- Nickname: Alexa
- Born: 10 June 1994 (age 32) Bucharest, Romania

Gymnastics career
- Discipline: Rhythmic gymnastics
- Country represented: Romania
- Club: Olimpia
- Head coach: Maria Garba
- Assistant coach: Elena Vlad
- Choreographer: Anca Iorga
- World ranking: 16 (2013 Season) 25 (2012 Season) 56 (2011 Season)

= Alexandra Piscupescu =

Romanian rhythmic gymnast

Alexandra Piscupescu (born 10 June 1994) is a retired Romanian rhythmic gymnast. She is a 6-time Romanian national champion. She now works as a judge and coach.

== Gymnastics career ==
As a junior, she competed at the 2009 Irina Deleanu Cup, where she won the junior all-around gold medal.

Piscupescu debuted as a senior in 2010. She competed at the 2010 World Championships in Moscow and did not qualify for the all-around final. The next year, she competed at the 2011 World Championships in Montpellier, France, and this time advanced to the final. She finished 17th in the all-around final.

In early 2012, she participated in the 2012 London Test Event. She placed 7th in the all-around final and 6th out of the gymnasts eligible to qualify for a place at the 2012 Summer Olympics; there were only five spots available, so Piscupescu only qualified as the first reserve gymnast. The Romanian Gymnastics Federation protested the result, claiming that her scores were too low and there were problems with the makeup of the judging panel. Picupescu wore a black armband in the finals as a protest against the judging. Later that year, Picupescu finished 18th in the all-around at the 2012 European Championships in Nizhny Novgorod, Russia.

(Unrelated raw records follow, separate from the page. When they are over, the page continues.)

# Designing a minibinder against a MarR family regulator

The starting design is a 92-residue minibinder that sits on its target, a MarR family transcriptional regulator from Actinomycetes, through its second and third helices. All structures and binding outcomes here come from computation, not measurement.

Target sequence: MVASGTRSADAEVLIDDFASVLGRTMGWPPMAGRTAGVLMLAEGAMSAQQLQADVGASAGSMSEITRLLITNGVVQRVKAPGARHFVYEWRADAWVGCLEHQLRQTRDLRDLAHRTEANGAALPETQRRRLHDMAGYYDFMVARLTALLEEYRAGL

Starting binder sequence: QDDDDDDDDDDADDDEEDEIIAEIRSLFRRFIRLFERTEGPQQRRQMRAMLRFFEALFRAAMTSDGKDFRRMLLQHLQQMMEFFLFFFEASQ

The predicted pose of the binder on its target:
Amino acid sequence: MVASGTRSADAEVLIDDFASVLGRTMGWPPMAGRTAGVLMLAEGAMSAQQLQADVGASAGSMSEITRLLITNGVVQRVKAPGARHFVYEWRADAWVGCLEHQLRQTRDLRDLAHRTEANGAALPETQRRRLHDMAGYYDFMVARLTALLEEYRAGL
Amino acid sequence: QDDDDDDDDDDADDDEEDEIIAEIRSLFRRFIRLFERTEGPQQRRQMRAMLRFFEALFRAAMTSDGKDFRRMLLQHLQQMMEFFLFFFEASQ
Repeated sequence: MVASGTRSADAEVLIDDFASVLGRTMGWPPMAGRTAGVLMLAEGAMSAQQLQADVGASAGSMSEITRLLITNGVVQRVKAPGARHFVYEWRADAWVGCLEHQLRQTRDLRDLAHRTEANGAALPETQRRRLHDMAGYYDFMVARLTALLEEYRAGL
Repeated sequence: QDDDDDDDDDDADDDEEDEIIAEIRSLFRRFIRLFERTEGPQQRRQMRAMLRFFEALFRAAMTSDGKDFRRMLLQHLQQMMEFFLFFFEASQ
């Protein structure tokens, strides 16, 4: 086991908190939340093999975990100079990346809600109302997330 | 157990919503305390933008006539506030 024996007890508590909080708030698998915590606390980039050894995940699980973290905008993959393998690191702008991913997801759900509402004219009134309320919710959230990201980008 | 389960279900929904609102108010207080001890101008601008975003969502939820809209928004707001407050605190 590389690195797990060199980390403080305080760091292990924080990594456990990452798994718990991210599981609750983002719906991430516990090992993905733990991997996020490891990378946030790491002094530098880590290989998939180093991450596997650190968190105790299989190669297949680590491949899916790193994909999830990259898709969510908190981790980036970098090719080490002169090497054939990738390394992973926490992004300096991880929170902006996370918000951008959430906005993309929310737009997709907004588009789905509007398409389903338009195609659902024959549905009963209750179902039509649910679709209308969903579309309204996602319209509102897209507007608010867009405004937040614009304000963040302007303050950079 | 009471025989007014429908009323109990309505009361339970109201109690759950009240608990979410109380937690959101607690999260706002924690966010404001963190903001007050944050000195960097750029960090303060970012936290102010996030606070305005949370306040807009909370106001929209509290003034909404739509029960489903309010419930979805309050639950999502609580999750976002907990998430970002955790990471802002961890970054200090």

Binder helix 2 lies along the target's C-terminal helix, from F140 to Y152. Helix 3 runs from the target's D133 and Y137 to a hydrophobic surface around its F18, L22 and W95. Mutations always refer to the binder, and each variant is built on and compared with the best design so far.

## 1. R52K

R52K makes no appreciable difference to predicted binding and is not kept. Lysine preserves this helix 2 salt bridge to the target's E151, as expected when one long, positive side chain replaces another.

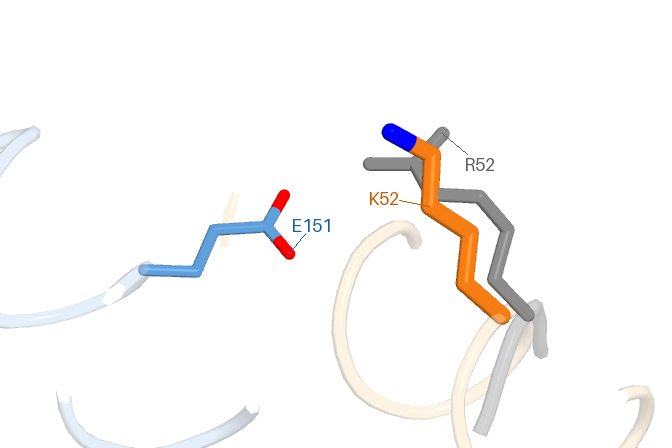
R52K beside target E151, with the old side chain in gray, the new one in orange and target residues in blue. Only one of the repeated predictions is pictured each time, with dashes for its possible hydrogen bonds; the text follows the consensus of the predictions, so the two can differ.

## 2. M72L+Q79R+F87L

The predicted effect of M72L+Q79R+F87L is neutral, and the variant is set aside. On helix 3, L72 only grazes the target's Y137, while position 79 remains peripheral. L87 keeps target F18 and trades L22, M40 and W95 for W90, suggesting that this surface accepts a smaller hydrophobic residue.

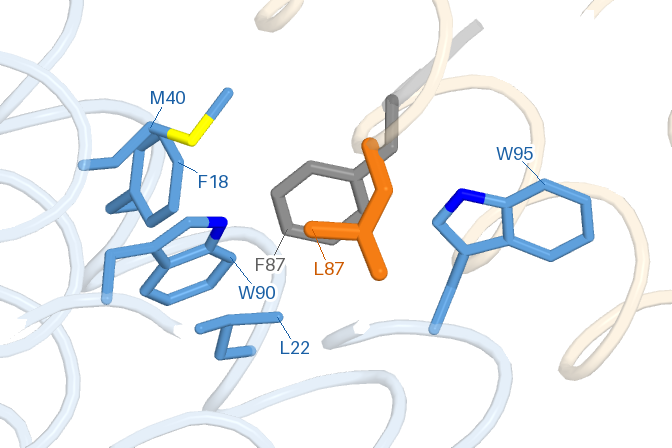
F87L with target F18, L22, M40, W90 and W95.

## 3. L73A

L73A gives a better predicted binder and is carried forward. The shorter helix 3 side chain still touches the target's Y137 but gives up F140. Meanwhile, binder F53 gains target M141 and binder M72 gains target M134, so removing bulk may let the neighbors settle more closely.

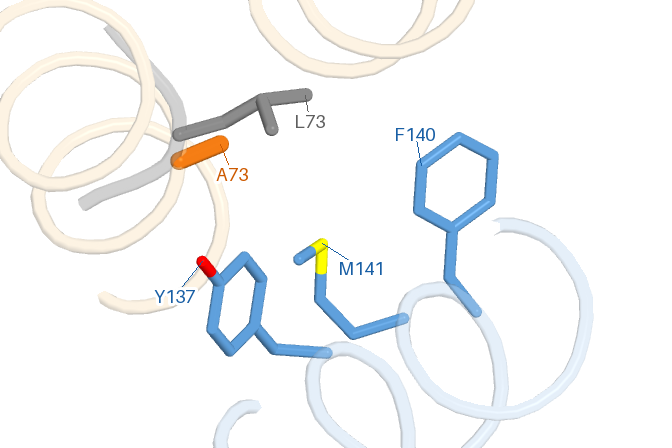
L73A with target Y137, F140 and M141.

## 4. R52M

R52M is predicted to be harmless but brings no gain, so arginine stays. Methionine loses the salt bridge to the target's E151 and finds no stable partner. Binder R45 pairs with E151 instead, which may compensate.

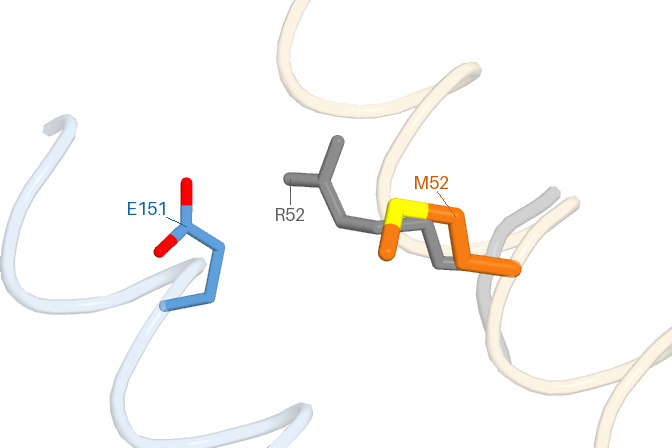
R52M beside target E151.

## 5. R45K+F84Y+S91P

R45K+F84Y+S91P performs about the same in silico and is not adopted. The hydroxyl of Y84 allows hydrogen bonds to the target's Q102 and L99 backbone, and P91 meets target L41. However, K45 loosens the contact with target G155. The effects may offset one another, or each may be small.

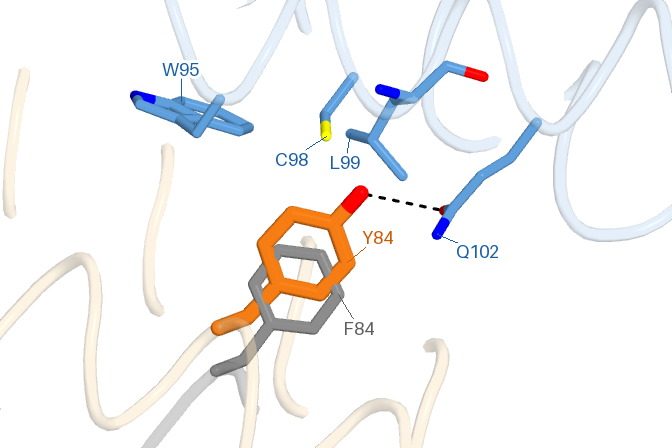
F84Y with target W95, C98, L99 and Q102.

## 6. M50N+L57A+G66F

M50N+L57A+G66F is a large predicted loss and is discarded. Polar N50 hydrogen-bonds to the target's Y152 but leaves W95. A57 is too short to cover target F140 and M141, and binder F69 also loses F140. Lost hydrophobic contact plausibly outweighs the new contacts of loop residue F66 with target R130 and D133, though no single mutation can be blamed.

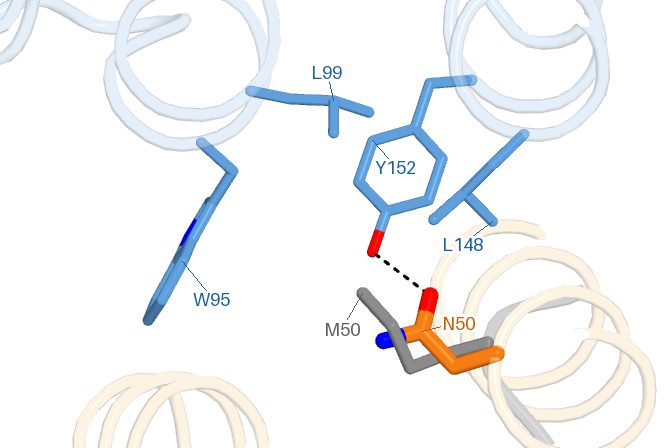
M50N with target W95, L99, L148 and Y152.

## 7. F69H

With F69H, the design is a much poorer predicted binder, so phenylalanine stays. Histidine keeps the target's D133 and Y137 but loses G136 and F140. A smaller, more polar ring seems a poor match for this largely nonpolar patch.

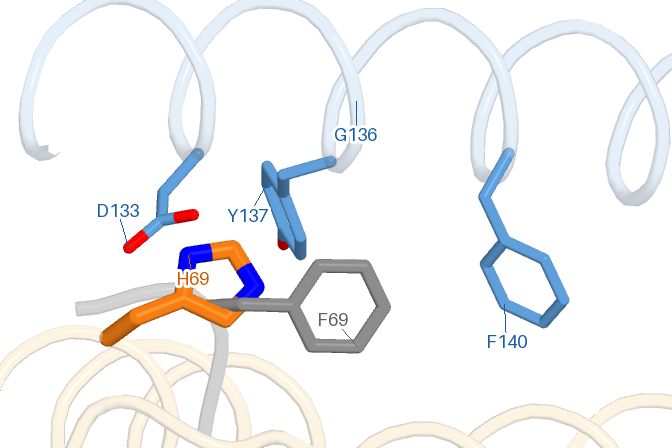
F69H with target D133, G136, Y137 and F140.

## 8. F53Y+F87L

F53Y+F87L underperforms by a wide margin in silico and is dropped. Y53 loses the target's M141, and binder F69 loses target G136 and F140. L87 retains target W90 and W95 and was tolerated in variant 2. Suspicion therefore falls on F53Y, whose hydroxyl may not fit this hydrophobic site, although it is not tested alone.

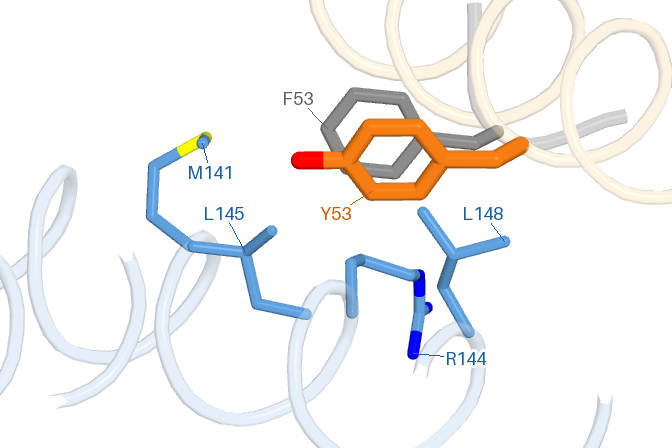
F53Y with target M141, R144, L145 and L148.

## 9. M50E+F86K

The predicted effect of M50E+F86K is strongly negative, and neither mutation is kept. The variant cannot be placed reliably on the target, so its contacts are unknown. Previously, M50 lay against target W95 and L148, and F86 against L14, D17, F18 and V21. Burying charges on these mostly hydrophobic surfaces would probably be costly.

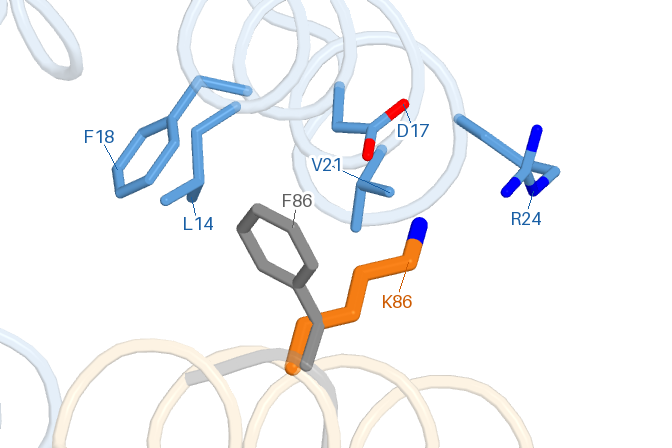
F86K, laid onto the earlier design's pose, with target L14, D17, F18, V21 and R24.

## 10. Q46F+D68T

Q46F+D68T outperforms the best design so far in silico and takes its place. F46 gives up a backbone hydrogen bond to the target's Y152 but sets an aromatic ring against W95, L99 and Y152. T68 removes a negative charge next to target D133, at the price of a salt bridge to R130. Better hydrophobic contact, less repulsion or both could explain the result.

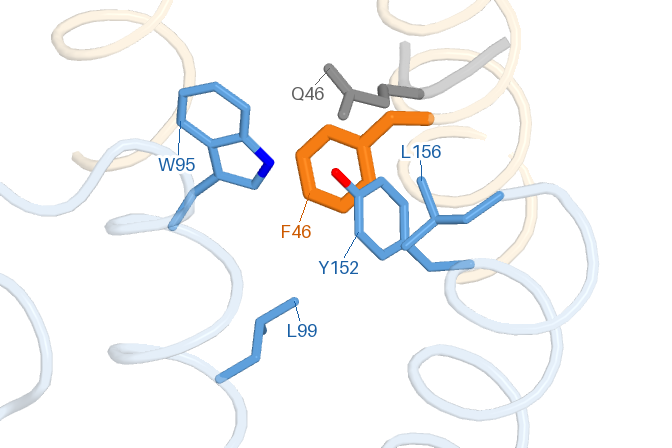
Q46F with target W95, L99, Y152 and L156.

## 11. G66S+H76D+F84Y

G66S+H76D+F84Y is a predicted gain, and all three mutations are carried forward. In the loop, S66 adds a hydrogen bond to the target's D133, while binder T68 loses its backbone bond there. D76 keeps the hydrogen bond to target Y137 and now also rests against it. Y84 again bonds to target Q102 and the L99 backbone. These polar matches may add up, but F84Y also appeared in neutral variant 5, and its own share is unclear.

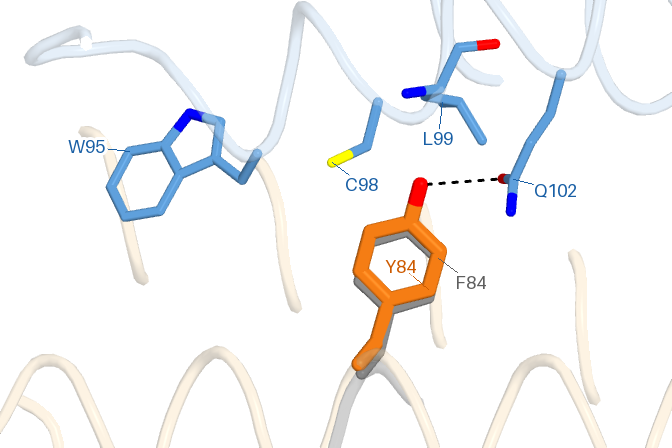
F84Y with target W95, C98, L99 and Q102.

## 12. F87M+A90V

In 2013, Piscupescu won her first World cup medals at the 2013 Irina Deleanu Cup. There she won silver with hoop and ball and bronze in the ribbon final. Unusually, her ribbon final routine was accompanied live by the singer of the song she had chosen to compete with. Piscupescu competed at the 2013 World Games in Cali where she finished 11th in Hoop, 13th in Ball and 20th in Clubs and therefore did not qualify to any apparatus finals. She again finished 17th in the 2013 World Championships All-around final behind Azeri gymnast Marina Durunda.

In 2014, Piscupescu won the 2014 Irina Deleanu Cup. On 10–15 June Piscupescu competed at the 2014 European Championships and finished 18th in the All-around. She then competed at the 2014 World Championships and placed 32nd in the all-around qualifications, which did not allow her to advance to the final. She won her 6th national title and announced her retirement from Rhythmic Gymnastics after the competition.

Piscupescu made a comeback in August 2015. She finished 22nd in the all-around at the 2015 Budapest World Cup. On 9–13 September she competed at the 2015 World Championships in Stuttgart. She was 33rd in the all-around qualifications and again did not advance into the finals.

==Coaching career==
After her retirement, she began to work as a trainer at the Clubul Sportul Studențesc. She has coached gymnasts such as Annaliese Dragan, who earned a spot for the 2024 Summer Olympics, Lisa Garac, who won bronze in teams at the 2023 Junior World Championships, and the national junior group. She is became a member of the Technical Committee at European Gymnastics in 2023. Picupescu began working at the Romanian Rhythmic Gymnastics Federation after her retirement and became its vice-president, but she was removed as a national team coach in August 2024, and she resigned at the end of January 2025.

In January 2025, Piscupescu was one of several Romanian rhythmic gymnasts who came forward with allegations of abuse from coaches. She recalled that the coaches repeatedly used insults, especially about intelligence, against gymnasts. Afterward, she resigned her position as vice-president of the Romanian federation, saying that "I never had the intention to denigrate anyone" in the course of making her allegations, but that she felt she could no longer be a member of an organization that she felt did not reflect her values. After making her allegations, Piscupescu herself was also accused of insulting and slapping young gymnasts. The police investigated the accusations and closed the case.

In February 2026, Piscupescu won a lawsuit against the Romanian Rhythmic Gymnastics Federation for removing her as a coach of the national team and preventing her from attending an international judging course, held only once every Olympic cycle. She then won a judgement by the National Council for Combating Discrimination against both the Federation and Irina Deleanu for harassment.